Apesar de ser uma das maiores economias mundiais, o Brasil é também um dos países com pior índice de distribuição de renda. As desigualdades sociais indicam a razão de tantas empresas estarem optando por alocar recursos em setores antes considerados de responsabilidade exclusiva do governo.
“Vivemos hoje um cenário bastante favorável ao investimento social – atualmente, contamos com mais de 350 mil organizações sociais em atividade. Simultaneamente, houve um significativo desenvolvimento econômico no país, a partir da criação do Plano Real, quando o Brasil alcançou uma política estável que está gerando novas riquezas. Contudo, apesar dos avanços já obtidos nessa área, os investimentos realizados pelas companhias brasileiras ainda estão abaixo do necessário e do praticado por países como os Estados Unidos”, afirma o secretário-geral do Grupo de Institutos, Fundações e Empresas (Gife), Fernando Rossetti.
Segundo a pesquisa A ação social das empresas, publicada em 2006 pelo Instituto de Pesquisas Econômicas Aplicadas (Ipea), as 189 maiores empresas e fundações norte-americanas investiram o montante de US$ 10,2 bilhões em causas sociais no ano de 2006, enquanto no Brasil os investimentos sociais privados atingiram R$ 4,7 bilhões.

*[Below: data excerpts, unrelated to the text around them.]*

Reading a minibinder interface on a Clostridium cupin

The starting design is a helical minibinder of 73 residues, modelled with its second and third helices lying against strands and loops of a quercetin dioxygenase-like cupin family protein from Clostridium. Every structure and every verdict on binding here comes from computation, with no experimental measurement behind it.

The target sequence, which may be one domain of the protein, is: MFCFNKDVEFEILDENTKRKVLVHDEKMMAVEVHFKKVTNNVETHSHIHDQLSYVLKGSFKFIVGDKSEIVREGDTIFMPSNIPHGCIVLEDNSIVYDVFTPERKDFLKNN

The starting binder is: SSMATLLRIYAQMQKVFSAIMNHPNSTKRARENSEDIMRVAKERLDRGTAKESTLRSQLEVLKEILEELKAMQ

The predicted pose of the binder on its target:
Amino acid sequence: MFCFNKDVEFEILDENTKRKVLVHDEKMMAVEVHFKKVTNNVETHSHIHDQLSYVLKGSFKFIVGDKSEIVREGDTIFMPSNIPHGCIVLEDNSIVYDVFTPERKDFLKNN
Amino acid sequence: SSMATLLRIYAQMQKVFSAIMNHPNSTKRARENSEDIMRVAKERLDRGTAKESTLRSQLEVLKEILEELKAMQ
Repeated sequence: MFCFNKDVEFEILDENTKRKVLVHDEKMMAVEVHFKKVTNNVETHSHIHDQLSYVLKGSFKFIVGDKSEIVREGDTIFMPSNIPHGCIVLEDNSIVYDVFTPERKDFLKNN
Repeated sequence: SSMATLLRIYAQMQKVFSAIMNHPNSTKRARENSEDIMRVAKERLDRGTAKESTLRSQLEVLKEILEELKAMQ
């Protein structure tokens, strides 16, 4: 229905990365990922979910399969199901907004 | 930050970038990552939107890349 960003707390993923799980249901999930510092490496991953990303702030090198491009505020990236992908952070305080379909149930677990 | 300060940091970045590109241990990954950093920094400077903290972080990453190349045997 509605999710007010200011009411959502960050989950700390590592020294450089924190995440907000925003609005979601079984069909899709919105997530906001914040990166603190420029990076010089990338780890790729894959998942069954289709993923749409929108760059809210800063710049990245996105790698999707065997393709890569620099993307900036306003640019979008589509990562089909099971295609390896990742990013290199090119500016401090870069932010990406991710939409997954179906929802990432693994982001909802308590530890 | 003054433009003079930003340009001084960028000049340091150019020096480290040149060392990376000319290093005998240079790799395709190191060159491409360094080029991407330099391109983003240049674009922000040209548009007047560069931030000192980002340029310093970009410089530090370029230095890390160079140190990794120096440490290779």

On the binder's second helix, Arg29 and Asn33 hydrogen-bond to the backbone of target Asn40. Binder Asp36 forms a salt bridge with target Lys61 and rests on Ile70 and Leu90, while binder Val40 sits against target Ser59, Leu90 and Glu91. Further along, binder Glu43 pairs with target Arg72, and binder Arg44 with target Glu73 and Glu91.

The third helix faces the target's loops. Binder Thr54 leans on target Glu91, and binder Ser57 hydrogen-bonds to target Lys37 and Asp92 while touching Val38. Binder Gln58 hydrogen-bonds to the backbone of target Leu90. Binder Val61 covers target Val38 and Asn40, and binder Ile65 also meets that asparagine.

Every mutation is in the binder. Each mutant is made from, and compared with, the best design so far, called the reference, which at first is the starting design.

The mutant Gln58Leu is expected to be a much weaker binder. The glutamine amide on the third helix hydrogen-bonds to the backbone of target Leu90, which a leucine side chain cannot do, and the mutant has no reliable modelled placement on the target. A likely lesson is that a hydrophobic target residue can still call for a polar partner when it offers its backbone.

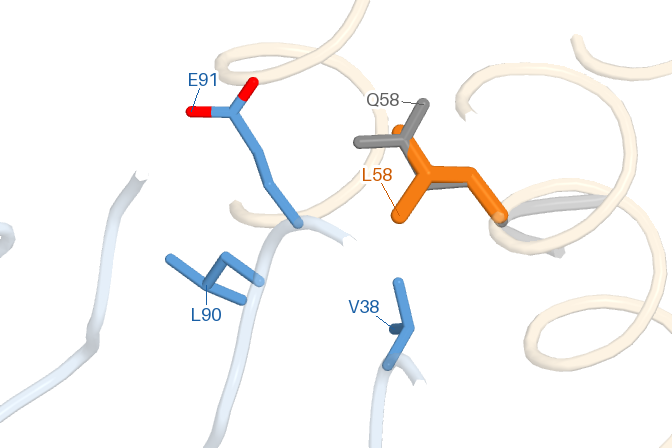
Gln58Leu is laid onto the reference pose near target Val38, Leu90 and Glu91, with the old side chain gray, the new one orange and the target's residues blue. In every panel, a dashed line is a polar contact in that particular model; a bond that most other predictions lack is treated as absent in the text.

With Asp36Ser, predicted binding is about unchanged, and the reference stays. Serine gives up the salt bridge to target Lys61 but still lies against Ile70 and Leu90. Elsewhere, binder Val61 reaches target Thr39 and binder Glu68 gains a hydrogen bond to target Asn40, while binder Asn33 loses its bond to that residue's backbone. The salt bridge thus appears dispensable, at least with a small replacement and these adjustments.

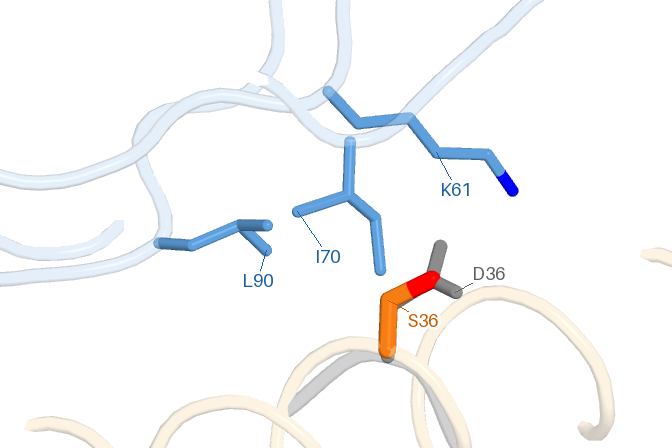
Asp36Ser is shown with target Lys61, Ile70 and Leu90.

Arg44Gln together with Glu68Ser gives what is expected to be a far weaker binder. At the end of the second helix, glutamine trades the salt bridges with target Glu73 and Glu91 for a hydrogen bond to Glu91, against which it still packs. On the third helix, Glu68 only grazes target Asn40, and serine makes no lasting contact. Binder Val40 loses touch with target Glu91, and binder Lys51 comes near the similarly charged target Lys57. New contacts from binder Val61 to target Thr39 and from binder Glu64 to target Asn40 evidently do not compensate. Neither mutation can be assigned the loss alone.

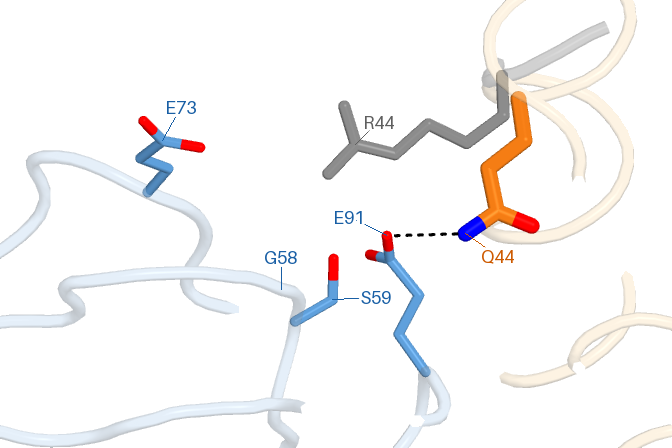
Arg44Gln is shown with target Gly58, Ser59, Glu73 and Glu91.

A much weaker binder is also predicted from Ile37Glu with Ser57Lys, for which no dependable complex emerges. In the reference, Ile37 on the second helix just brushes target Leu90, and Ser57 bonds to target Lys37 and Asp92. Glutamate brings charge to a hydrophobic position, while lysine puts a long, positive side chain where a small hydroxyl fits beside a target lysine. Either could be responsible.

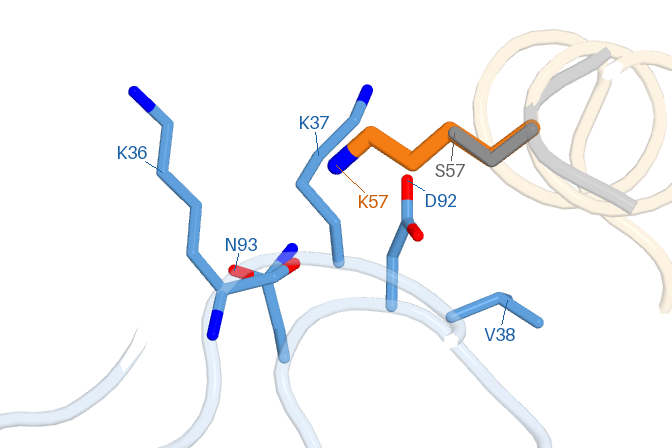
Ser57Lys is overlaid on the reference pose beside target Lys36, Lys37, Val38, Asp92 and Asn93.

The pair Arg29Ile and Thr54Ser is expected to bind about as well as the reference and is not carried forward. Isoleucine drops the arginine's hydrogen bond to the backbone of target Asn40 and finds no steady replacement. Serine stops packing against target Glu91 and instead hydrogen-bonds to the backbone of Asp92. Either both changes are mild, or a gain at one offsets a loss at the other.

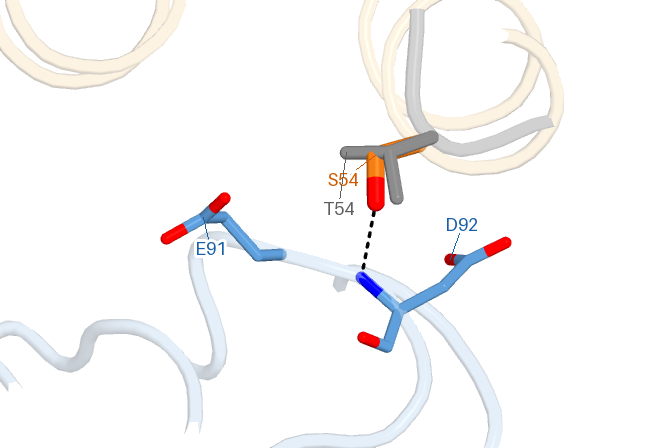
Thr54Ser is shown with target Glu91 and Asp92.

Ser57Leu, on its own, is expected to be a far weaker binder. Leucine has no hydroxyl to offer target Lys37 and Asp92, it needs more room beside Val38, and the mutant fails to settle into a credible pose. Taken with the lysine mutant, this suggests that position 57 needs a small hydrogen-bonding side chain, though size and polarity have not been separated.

Parte dessa defasagem deve-se à frequente confusão feita entre os conceitos de investimento social e doação/filantropia. “Investimento social é uma prática das empresas para o direcionamento de recursos privados, de modo voluntário, a um projeto que visa à geração de resultados. Cada vez que uma empresa define algum investimento, avalia quais são os riscos da iniciativa, as formas de avaliação de resultados, o tipo de retorno desejado e o período que se pretende investir”, explica Maurício Guimarães, gerente de mobilização de recursos da ONG Ação Comunitária. “Quando a empresa decide investir no social, ela adota conscientemente as mesmas regras para o projeto, seja de implantação própria ou de terceiros e, neste caso, cria um compromisso bilateral com a organização que está recebendo os recursos, sejam humanos ou materiais”.

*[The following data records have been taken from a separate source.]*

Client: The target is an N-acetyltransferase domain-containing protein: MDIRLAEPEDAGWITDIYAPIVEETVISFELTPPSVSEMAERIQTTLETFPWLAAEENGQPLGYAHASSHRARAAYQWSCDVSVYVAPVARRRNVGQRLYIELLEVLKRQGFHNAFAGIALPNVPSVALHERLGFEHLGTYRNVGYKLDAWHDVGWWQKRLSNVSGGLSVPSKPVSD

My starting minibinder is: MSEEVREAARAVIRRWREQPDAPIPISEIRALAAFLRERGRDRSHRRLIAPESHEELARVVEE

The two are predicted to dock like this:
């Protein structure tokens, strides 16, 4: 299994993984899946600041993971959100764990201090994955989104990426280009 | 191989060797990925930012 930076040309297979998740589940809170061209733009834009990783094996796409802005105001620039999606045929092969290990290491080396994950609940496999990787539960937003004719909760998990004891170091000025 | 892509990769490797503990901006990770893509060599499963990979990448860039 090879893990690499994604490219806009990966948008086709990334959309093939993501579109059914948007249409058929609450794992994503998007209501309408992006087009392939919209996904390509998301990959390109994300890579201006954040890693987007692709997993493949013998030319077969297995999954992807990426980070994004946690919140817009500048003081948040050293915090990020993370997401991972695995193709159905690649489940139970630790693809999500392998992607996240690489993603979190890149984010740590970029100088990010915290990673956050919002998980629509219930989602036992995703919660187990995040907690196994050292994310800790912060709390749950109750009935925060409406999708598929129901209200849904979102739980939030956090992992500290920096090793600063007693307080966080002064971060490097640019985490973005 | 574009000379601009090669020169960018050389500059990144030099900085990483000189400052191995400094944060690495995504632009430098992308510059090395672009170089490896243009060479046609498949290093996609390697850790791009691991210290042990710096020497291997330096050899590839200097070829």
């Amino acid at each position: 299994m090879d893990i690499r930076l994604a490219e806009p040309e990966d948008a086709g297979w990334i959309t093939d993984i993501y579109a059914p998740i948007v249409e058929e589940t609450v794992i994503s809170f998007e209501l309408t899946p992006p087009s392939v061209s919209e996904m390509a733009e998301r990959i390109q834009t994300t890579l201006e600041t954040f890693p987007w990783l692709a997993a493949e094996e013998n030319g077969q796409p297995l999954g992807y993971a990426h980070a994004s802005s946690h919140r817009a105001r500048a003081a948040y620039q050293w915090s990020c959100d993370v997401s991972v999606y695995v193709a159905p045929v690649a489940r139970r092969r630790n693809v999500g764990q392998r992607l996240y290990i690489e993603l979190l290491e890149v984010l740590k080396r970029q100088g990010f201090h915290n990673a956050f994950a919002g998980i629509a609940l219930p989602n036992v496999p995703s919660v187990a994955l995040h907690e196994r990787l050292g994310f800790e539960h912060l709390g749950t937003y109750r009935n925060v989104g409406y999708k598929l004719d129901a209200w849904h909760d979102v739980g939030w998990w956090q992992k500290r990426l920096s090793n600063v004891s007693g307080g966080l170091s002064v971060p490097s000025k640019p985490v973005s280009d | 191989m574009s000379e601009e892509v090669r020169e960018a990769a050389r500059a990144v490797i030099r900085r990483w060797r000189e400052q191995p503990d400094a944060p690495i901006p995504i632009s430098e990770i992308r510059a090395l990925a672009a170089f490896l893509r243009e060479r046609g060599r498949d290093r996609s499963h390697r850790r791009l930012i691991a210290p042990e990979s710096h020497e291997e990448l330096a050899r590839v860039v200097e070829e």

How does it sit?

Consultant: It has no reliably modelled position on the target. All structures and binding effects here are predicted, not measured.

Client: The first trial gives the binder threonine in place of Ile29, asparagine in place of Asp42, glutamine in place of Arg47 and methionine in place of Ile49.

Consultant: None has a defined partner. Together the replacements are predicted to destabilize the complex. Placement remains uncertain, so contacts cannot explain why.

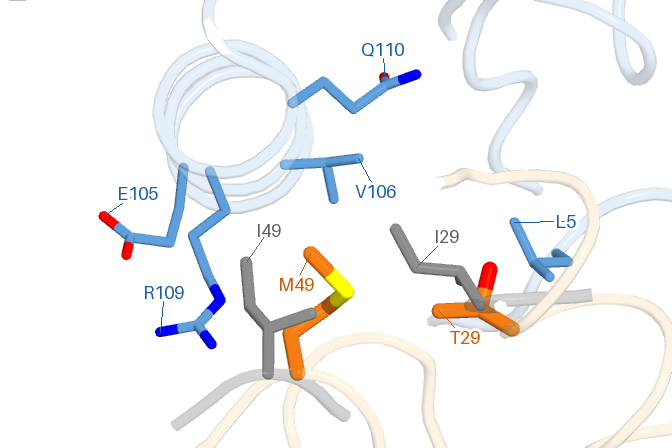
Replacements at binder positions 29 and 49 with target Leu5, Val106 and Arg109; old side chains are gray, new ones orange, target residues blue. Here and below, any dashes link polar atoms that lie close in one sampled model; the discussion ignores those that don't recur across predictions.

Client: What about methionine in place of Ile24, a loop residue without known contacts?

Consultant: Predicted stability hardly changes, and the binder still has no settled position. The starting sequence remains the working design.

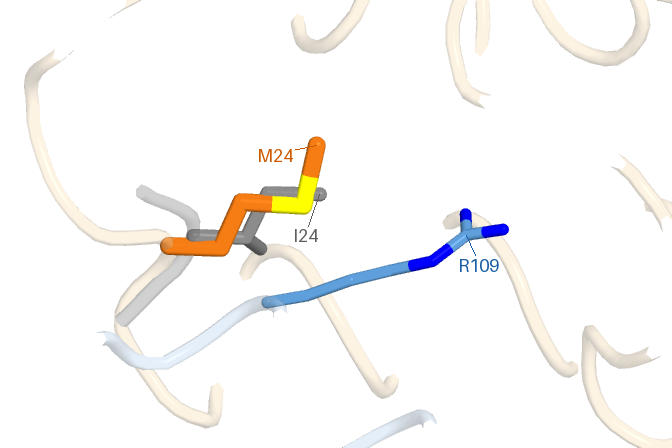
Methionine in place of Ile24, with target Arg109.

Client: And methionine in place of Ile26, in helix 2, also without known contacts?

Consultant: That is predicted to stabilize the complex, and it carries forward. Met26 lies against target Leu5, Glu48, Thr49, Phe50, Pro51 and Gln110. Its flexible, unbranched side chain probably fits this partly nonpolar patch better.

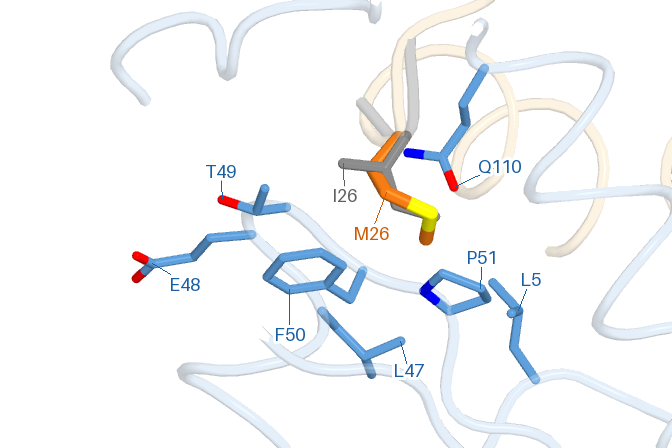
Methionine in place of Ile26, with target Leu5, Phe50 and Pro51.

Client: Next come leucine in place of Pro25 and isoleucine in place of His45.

“O investimento social das empresas privadas deve estar diretamente ligado ao negócio de cada uma delas. Essa é a receita para o sucesso das parcerias público-privadas no combate à extrema pobreza. Em países como o Brasil, no qual mais de 30 milhões de pessoas recentemente saíram da pobreza, a melhor maneira de potencializar os investimentos sociais do setor privado é alocar tais recursos em projetos que estejam relacionados ao negócio da empresa”, indica Tereza Campello, ministra do Desenvolvimento Social e Combate à Fome.
Cenário econômico e investimentos sociais
Segundo censo realizado pelo Gife em 2009, a expectativa de investimento para 2010 girava em torno de R$ 2 bilhões no país. Esse valor levava em consideração a crise econômica mundial vivida à época, que ocasionou a redução de investimentos.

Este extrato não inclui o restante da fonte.